Moyes still looked like a manager in search of the players whom he could trust and who might bear the imprint of the new Manchester United. When it had seemed like a night for the old twin pillars of the defence to make their last stand, he turned to Chris Smalling to partner Nemanja Vidic. And when it has seemed like he might defend to the hilt he was prepared to play Shinji Kagawa, the player whose exact value has seemed to perplex him above all others.

He seems to struggle to get them to listen to him, too. Ryan Giggs tells a story of the lengths players always went to, to pretend that they could not hear what Sir Alex Ferguson was bellowing at them, which often entailed keeping a distance, but 20 minutes in last night Phil Jones was two yards away and still no flicker of response when Moyes gestured.

But the picture was deceptive. The individual contributions of Smalling, Phil Jones and Patrice Evra scrambled that image which has surfaced periodically in the last eight months – and generally in the deepest pit of crisis – of a squad which is in a state of dislocation from the manager. They shielded David de Gea from the need to make a solitary save in a first half in which United posed the greater attacking threat, just as they had been in Manchester last week.

Mario Mandzukic scores 22 seconds after United (GETTY) (Getty Images)

And there was more to the defensive component than the defenders. It was like an alarm bell issuing through the United ranks when Franck Ribery and Arjen Robben seized the ball, bringing Antonio Valencia and Danny Welbeck steaming back to double up on them with discipline as substantial as anything we have seen from this Moyes team this season.

When United seized the ball and sought to break out there was also a commodity so absent from United’s game at times that even as he bristled from a Friday lunchtime press inquisition a month or ago Moyes had to admit he was struggling how to find it. Pace. More pace than we have seen from United in the past eight months. Kagawa helped locate it, rapidly ferrying the ball to Welbeck whose pace Bayern Munich just do not find comfortable.

And when the rapid pass was not the option, there was something more prosaic. The early lofted ball eased over the defence for Wayne Rooney was not out of the modernist school but from the boot of Darren Fletcher it provided the first half’s prime opportunity. It added up to a lot more than the United Guardiola had tried to characterise before the game of a team prone to defend with a flat back nine. The talk in Germany is of how Guardiola can be undone by “guerrilla tactics” of teams who wait back and strike like burglars in the night. It was nothing like that.

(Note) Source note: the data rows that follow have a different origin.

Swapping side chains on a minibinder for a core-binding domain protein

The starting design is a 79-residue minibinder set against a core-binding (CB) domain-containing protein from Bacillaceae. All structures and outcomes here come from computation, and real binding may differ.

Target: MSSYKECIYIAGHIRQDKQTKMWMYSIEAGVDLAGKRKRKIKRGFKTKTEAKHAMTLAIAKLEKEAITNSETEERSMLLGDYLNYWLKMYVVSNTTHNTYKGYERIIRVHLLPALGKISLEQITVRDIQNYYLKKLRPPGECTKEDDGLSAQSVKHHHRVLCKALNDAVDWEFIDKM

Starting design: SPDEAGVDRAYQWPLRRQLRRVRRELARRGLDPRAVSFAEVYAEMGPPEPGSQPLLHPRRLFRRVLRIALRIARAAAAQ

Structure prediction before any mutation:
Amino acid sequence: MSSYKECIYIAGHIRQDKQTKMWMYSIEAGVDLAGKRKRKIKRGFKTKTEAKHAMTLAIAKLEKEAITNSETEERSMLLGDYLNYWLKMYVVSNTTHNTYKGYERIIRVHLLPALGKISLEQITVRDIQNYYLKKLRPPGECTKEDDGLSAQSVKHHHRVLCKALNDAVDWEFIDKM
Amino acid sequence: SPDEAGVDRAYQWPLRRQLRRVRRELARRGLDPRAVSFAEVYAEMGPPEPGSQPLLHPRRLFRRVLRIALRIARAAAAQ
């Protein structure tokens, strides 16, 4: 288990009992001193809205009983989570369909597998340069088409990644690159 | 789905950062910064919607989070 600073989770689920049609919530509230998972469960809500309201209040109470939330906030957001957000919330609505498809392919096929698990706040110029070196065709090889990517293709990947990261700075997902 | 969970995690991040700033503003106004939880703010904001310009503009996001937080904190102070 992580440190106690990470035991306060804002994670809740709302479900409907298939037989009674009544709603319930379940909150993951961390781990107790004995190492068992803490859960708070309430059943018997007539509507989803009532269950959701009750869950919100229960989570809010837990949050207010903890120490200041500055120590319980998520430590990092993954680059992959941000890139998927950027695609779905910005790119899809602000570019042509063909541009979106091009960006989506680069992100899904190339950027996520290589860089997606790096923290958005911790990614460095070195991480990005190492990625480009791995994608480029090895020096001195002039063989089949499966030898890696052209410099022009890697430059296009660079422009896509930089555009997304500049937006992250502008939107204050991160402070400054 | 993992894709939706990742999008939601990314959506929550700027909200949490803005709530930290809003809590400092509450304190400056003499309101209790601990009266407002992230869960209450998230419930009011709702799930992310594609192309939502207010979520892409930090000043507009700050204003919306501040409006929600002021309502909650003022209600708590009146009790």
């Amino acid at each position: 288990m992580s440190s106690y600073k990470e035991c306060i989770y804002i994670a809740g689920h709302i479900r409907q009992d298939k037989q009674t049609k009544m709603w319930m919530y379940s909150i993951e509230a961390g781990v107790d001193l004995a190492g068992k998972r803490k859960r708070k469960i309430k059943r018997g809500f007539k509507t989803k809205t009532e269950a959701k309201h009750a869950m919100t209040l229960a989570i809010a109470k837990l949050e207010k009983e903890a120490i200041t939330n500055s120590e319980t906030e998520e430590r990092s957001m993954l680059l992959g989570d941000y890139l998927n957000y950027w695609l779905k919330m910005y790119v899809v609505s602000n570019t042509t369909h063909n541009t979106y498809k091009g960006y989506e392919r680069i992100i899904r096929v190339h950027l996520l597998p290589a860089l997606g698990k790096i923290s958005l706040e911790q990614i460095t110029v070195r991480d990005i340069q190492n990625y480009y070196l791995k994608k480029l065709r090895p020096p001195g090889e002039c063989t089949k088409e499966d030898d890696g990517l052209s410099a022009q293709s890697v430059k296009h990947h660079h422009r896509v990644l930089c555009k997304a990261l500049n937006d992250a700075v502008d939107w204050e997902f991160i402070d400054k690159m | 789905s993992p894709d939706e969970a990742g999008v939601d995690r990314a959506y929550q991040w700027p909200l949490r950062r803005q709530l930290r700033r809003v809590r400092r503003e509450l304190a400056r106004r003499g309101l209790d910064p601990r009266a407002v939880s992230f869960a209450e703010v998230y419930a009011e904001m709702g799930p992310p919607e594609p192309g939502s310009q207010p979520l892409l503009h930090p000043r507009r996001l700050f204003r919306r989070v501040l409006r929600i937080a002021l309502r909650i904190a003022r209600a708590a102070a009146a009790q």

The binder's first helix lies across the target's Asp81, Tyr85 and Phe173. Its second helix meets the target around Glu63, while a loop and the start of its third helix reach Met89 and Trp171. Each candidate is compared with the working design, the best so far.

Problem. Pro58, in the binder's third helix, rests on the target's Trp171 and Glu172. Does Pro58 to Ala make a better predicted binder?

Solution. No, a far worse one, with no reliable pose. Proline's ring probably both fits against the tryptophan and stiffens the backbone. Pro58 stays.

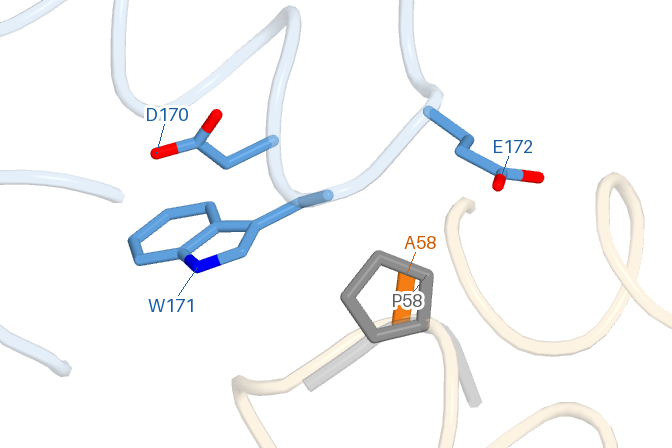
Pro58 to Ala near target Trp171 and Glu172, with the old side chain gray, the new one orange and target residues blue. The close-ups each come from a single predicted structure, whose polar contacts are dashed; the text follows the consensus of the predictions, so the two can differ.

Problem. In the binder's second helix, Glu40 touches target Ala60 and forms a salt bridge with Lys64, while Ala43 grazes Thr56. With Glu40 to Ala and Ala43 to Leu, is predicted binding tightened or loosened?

Thomas Muller celebrates putting Bayern 2-1 up (EPA)

Neither was it an unimaginable event when United led. This had been nothing like the war of attrition they had waged against Guardiola’s Bayern at Wembley in the 2011 final and the tragedy for Moyes was that the goal erased a lot of that steel. The “crime” – as Moyes put it - of their lapsed concentration in the last half hour wiped out so much of the credit that the first hour delivered to the players reputations and to his. But the team’s failure to deliver in the final third told the real story of Manchester United and the way they have deteriorated to a level in which they cannot compete with the best.

It was a measure of the unhealthy dependency on Rooney that Moyes sent him in to play against the Germans with a chipped bone in his toe, in the first place. The manager then made the remarkable revelation after the game – in which Rooney played the full 90 minutes - that the player had been struggling to kick a ball with the affected left foot. United paid a heavy price for that. Rooney spurned the chance Fletcher made, seeming unable to transfer the ball from his left foot to right when the lofted ball put him through, and then scuffed the ball that Welbeck tapped into his path with the scores at 1-1. The mighty Manchester United, fielding a striker unable to kick a football. What kind of indictment is that?

The high mountains of Europe are history for United. It may be a long road back. The odds are against the return being as immediate and grand as the club would like us to believe. But Moyes has at least earned the right to be the man at the front, seeking a way out of the wilderness.